▸ **ASSIGNED TASK**
Nothing but the lines below from the one containing "That tyrosine is" through the one containing "Glu9→Val near the target's Tyr85." should appear in the answer, exact and without pictures.

Source data
* * * * *

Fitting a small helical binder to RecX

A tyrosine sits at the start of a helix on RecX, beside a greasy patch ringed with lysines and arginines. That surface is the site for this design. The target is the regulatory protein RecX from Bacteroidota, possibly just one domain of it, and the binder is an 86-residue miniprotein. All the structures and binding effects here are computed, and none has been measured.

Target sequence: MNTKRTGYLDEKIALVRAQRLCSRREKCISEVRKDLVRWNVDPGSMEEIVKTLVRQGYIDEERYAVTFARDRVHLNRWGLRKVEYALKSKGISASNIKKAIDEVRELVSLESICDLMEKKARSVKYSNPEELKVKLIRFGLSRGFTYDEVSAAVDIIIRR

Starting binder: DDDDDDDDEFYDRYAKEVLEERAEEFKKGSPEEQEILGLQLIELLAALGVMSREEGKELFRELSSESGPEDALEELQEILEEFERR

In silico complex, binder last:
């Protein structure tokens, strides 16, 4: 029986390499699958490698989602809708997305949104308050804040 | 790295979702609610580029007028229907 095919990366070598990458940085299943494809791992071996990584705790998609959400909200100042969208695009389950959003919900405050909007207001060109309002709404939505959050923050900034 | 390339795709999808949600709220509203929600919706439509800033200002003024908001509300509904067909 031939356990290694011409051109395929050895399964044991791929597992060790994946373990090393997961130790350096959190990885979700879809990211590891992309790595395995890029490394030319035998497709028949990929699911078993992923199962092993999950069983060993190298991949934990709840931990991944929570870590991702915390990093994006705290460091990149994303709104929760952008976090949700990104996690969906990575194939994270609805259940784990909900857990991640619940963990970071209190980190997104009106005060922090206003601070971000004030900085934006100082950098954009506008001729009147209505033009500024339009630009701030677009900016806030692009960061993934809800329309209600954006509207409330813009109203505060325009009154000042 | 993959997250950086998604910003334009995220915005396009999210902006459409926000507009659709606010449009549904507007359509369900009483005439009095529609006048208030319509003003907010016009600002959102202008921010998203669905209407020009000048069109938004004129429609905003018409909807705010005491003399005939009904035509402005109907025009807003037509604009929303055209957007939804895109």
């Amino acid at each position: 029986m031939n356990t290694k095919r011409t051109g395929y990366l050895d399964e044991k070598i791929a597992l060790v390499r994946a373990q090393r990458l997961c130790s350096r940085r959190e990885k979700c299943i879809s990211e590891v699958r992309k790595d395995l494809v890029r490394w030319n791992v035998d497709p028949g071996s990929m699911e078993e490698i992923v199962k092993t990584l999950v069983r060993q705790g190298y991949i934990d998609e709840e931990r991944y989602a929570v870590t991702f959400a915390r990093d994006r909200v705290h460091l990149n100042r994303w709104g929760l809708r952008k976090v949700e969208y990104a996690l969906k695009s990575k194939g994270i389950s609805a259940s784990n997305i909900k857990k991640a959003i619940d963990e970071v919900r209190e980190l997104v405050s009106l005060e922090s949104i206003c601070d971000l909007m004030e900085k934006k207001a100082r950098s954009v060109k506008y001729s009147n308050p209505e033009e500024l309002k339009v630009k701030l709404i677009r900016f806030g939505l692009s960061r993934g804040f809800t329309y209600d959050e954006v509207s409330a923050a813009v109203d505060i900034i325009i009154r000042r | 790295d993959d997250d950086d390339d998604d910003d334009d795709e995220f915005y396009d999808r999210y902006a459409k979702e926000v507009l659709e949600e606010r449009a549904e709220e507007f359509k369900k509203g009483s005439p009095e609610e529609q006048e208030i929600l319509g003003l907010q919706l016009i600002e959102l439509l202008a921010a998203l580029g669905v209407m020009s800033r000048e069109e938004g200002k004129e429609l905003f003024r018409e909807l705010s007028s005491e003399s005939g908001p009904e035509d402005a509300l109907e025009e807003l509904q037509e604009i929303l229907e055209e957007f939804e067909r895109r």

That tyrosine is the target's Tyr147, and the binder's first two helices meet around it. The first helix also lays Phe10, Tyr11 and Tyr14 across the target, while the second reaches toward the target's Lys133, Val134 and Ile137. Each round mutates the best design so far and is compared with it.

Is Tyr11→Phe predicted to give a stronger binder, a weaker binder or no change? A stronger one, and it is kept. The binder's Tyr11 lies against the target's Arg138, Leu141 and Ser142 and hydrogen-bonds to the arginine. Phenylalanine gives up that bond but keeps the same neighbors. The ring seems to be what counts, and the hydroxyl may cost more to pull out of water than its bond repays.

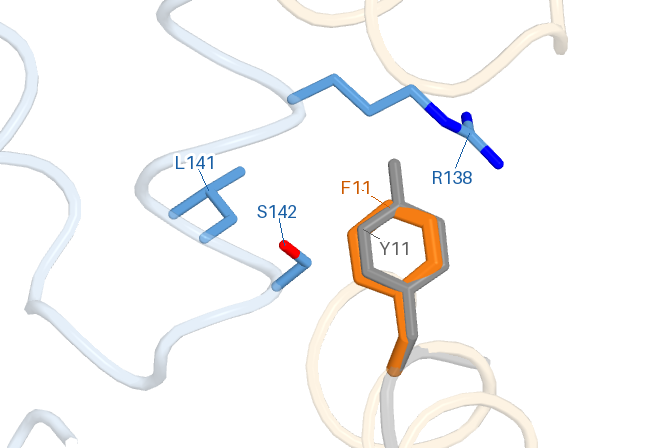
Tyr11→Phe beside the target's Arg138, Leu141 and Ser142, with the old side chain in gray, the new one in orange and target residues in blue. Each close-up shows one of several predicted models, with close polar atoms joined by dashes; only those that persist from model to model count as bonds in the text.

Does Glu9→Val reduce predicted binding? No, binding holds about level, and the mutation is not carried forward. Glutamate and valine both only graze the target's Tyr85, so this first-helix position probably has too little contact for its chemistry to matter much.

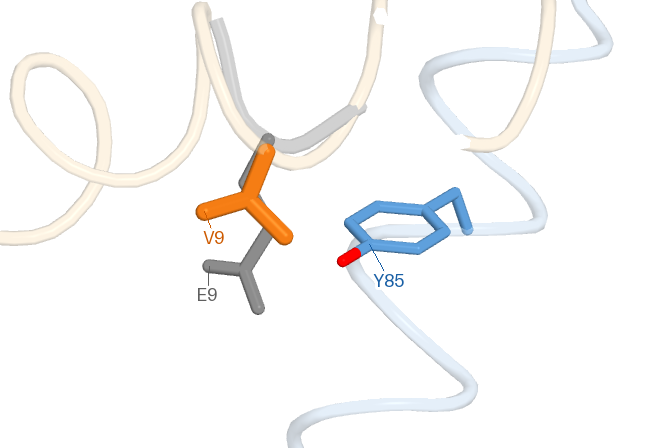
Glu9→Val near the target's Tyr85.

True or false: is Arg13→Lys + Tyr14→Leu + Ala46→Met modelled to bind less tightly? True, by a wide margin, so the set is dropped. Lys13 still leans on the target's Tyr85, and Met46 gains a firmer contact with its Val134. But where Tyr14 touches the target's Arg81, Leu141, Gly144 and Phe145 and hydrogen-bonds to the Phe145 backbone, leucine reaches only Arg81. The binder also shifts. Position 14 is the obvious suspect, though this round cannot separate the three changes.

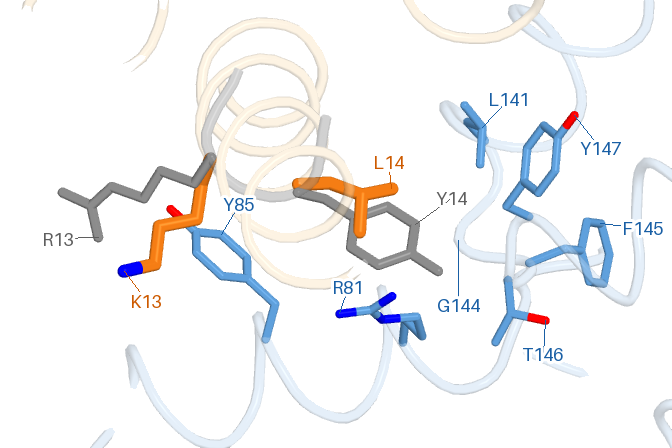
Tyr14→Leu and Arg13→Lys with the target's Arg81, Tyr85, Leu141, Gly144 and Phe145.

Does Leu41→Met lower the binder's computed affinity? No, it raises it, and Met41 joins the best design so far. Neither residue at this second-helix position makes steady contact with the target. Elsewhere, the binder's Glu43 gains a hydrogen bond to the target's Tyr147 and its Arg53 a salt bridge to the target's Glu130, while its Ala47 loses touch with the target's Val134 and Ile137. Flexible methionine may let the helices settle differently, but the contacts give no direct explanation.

* * * * *

▸ **EXERCISE RESULT**
That tyrosine is the target's Tyr147, and the binder's first two helices meet around it. The first helix also lays Phe10, Tyr11 and Tyr14 across the target, while the second reaches toward the target's Lys133, Val134 and Ile137. Each round mutates the best design so far and is compared with it.

Is Tyr11→Phe predicted to give a stronger binder, a weaker binder or no change? A stronger one, and it is kept. The binder's Tyr11 lies against the target's Arg138, Leu141 and Ser142 and hydrogen-bonds to the arginine. Phenylalanine gives up that bond but keeps the same neighbors. The ring seems to be what counts, and the hydroxyl may cost more to pull out of water than its bond repays.

Tyr11→Phe beside the target's Arg138, Leu141 and Ser142, with the old side chain in gray, the new one in orange and target residues in blue. Each close-up shows one of several predicted models, with close polar atoms joined by dashes; only those that persist from model to model count as bonds in the text.

Does Glu9→Val reduce predicted binding? No, binding holds about level, and the mutation is not carried forward. Glutamate and valine both only graze the target's Tyr85, so this first-helix position probably has too little contact for its chemistry to matter much.

Glu9→Val near the target's Tyr85.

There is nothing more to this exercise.